@arandomnerdsrp358 asked:
Bob absolutely hated large crowds and he hated even more the fact that crowds were a necessary part of his job with the Thunderbolts. Every time someone merely glanced in his direction his brain automatically became paranoid.
Why were they staring at him? Was something wrong with him?
Of course something was wrong with him. He was a problem. He was wrong and everything was his fault. They all secretly hated him.
He could feel his heart racing and his flight or fight instinct kicked in. He needed to find Yelena.
Yelena was his person. The one who could help calm him without judgment.
Thankfully it didn’t take him long and he walked over to where she was.
Yelena clocked him before he even reached her: his shoulders too tight, his jaw wired like he was ready to bite the whole room just for looking.

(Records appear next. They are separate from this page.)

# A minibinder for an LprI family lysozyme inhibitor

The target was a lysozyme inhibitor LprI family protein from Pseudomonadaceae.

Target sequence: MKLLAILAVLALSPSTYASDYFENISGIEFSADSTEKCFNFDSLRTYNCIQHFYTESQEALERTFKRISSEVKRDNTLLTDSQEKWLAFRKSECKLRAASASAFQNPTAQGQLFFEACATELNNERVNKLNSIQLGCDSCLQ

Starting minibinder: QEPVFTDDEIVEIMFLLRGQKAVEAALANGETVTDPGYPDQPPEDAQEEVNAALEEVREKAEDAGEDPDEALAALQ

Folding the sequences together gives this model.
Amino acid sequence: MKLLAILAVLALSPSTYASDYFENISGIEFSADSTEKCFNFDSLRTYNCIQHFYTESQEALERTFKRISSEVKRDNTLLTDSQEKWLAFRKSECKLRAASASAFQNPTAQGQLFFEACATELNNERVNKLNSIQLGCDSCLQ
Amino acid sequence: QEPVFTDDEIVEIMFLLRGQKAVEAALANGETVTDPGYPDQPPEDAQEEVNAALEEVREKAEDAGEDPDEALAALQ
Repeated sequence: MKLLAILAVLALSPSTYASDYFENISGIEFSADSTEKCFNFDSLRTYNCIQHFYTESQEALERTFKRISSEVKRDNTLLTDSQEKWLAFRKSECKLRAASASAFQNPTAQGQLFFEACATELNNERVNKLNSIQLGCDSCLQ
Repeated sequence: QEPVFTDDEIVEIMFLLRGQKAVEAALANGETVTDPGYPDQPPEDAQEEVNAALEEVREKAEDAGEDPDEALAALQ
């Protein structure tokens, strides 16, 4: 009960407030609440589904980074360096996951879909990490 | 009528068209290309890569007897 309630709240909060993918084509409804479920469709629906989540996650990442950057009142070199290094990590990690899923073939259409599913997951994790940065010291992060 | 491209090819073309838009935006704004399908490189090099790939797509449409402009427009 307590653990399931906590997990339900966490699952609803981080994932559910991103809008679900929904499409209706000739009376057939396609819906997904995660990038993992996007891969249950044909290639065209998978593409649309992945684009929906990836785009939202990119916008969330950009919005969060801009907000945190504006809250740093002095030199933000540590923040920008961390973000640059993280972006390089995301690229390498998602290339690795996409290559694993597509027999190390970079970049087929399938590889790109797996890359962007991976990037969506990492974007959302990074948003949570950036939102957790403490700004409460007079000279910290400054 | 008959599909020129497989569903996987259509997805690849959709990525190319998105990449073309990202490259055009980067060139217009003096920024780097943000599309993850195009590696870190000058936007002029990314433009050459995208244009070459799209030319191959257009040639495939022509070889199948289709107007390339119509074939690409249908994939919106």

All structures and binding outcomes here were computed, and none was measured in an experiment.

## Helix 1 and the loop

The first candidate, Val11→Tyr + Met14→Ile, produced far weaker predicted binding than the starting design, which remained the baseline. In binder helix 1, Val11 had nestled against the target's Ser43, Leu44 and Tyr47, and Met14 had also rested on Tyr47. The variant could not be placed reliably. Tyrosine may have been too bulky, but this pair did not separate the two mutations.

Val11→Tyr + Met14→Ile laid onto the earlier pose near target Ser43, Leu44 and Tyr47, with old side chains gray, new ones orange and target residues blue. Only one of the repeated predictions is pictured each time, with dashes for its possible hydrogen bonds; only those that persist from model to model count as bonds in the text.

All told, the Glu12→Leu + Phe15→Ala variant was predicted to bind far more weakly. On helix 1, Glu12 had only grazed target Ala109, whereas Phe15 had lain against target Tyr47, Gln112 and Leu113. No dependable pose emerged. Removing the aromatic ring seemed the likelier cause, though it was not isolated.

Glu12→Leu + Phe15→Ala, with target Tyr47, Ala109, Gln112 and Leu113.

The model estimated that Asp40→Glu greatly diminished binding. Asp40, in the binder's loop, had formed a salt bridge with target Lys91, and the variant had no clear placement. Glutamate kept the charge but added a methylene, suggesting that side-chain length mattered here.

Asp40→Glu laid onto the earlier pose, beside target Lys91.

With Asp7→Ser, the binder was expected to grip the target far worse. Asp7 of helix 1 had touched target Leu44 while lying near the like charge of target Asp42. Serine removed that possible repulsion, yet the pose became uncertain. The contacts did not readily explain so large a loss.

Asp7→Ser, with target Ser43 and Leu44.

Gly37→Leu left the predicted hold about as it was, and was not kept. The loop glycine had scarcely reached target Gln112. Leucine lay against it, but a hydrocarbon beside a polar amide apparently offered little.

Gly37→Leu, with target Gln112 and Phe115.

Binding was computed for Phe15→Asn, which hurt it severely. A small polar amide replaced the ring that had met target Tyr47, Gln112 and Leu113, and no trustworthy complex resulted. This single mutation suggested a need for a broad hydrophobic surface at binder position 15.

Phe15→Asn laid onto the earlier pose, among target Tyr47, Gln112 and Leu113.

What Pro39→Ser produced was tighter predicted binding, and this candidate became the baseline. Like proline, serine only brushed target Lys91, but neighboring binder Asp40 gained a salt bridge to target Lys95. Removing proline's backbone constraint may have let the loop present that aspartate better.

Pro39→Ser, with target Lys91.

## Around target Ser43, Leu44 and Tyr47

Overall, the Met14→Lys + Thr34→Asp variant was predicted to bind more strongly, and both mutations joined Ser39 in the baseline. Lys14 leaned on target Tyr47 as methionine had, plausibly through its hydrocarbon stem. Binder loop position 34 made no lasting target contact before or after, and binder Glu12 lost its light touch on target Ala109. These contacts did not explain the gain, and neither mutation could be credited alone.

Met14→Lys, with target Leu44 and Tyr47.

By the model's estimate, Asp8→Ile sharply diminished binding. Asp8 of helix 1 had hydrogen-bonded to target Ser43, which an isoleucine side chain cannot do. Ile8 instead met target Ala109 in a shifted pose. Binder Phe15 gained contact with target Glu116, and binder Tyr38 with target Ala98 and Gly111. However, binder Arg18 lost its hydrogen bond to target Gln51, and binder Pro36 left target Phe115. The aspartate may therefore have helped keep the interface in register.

Crowds never sat right with Bob, and she’d learned the hard way that when his eyes went that wide, he wasn’t seeing people, he was seeing danger.
She leaned back against the wall, deliberately casual, and crooked a half-smile at him the moment he got within reach. “You look like you’re about to wrestle the air itself,” she teased, low enough so no one else could hear. Then, softer, “Come here, idiot.”

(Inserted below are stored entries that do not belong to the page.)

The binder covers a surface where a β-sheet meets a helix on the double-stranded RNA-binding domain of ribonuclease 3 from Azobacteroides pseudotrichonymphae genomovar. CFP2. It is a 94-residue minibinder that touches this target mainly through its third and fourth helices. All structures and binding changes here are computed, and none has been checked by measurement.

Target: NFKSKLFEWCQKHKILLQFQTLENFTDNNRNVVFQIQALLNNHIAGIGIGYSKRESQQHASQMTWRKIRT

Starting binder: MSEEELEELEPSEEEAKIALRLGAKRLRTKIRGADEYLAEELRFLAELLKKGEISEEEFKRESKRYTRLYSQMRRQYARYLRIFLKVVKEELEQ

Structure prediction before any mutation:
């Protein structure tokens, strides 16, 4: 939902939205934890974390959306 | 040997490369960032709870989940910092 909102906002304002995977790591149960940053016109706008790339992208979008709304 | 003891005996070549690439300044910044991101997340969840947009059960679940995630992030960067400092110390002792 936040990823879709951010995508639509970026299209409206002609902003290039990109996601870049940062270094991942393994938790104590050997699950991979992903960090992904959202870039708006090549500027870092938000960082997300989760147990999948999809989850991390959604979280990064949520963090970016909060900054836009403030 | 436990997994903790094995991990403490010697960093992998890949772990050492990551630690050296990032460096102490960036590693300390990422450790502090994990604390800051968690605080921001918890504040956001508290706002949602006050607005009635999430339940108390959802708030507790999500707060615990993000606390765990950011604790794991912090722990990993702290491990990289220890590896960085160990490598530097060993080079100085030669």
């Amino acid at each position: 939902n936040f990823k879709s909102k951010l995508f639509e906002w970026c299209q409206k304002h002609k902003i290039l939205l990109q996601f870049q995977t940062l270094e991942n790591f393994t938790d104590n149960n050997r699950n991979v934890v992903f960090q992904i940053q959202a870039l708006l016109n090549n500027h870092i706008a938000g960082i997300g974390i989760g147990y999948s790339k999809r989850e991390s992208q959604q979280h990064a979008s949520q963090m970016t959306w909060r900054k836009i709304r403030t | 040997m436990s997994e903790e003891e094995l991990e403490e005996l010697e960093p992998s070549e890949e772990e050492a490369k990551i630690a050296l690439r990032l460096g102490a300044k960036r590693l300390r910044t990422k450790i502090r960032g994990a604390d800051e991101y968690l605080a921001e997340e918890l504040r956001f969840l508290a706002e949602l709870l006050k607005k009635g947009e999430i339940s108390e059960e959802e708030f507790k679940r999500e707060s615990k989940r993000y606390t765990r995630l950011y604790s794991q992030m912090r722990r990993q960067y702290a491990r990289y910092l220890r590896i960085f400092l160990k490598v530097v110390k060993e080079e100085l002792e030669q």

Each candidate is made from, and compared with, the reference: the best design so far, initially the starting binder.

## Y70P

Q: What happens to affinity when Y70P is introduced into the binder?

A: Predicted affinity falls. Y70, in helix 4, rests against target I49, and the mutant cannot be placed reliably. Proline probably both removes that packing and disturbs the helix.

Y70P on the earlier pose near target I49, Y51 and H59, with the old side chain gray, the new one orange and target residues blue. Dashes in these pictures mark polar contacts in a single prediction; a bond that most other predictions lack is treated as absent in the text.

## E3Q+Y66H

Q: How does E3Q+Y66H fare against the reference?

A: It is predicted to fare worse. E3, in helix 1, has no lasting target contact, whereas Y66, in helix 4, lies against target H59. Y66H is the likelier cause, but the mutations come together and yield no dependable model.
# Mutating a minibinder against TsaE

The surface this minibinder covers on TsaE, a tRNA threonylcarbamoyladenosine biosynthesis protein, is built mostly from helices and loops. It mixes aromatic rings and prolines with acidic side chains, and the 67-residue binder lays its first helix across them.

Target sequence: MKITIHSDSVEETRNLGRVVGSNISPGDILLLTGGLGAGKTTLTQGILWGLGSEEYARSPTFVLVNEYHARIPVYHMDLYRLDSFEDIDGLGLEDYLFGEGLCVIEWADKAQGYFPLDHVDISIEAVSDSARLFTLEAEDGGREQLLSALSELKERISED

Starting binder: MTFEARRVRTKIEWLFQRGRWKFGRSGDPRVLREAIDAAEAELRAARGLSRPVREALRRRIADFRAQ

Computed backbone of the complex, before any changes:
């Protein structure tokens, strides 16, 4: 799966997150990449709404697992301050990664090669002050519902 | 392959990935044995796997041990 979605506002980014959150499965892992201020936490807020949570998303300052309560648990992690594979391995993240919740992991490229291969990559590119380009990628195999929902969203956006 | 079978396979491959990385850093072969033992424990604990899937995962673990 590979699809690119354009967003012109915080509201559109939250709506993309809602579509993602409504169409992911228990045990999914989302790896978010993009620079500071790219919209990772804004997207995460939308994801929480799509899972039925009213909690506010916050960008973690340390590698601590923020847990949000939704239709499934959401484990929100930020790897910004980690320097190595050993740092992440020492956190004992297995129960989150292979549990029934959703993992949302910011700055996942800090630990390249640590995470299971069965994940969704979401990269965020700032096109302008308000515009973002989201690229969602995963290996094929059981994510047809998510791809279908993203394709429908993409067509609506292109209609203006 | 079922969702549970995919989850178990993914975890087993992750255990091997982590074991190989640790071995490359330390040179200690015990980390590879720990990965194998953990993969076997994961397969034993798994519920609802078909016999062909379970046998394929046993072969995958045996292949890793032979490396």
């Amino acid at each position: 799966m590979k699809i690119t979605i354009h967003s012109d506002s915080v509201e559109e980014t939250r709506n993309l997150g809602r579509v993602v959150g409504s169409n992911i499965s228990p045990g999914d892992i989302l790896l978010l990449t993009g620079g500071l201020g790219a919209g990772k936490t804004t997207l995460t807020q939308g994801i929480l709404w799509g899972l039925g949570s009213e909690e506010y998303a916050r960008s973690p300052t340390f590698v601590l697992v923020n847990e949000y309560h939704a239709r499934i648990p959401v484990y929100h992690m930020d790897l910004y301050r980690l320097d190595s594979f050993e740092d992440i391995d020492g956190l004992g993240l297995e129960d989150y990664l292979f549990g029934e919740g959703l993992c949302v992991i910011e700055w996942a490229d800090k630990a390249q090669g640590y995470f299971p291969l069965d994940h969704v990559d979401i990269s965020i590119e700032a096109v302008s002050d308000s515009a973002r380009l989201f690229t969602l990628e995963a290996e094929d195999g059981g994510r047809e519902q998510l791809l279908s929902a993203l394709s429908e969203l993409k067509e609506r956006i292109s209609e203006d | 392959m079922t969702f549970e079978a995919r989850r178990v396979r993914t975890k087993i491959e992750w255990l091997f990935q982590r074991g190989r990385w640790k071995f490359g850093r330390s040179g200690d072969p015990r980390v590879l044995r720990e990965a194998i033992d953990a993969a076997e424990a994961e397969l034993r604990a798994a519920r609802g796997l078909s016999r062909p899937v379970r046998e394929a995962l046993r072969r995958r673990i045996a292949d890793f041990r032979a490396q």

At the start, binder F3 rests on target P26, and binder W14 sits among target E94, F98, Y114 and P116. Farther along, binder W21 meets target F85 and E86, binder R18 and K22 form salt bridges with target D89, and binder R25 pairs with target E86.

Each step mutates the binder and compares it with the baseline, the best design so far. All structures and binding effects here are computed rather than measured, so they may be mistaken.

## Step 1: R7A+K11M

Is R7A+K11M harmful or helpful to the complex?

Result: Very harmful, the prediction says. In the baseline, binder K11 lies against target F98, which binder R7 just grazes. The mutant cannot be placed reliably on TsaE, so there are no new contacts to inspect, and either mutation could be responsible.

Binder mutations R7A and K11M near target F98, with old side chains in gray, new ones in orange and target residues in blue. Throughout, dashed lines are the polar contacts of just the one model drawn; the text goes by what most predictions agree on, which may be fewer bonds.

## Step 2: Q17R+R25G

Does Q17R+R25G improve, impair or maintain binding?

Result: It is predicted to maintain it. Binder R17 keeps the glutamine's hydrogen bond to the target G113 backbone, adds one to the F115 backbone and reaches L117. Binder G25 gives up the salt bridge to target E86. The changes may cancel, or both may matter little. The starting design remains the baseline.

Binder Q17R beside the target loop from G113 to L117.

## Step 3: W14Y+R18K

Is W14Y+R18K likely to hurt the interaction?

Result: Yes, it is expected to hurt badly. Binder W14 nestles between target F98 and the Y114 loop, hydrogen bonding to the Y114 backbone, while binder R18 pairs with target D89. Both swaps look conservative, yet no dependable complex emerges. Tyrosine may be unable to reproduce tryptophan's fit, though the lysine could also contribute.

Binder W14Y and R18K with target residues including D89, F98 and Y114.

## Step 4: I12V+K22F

Without waiting, she caught his sleeve and tugged him closer until he was right there beside her. She didn’t wrap him up, too many eyes around for that, but she let her shoulder brush his, steady contact.
“They stare at me too, you know,” she murmured, tone dry, like she was confiding some grand secret. “But that’s because I’m gorgeous. You? You’re safe with me. Breathe.”
Her gaze cut across the room, daring anyone to keep watching them. Then she turned back, eyes softer just for him. “You don’t have to fight this whole crowd, Bob. Just stand here. With me.”
Yelena’s fingers tightened around his sleeve like an anchor and didn’t let go. When he stumbled closer, all jaw and jitter, she reached out and slid two fingers along the inside of his wrist, light, deliberate, until she felt the frantic drum under his skin. She let her thumb rest there, small, steady circles, a private metronome against chaos.
“Good,” she breathed, not loud, just enough for him. “Right here. Feel me.”
Then she caught his hand, properly, palm to palm, and folded his fingers over hers, a simple, human lock that said I’m here without making a scene. She didn’t smother him; she matched his breath, slow and shallow at first, and nudged it down with hers until the racing began to settle like someone tuning a bad radio.
“You’re not a problem, Bob,” she murmured, thumb still working that steady circle. “You’re not wrong. Not here. Not ever.” She let a crooked, private smile tug one corner of her mouth. “And if anyone wants to stare, let them. They can look all they want: they can’t steal you from me.”
When the room still felt too loud, she leaned in and pressed her forehead to his for a heartbeat, a ridiculous, intimate little human puzzle piece that fit only them. “Stay,” she said simply. “With me.”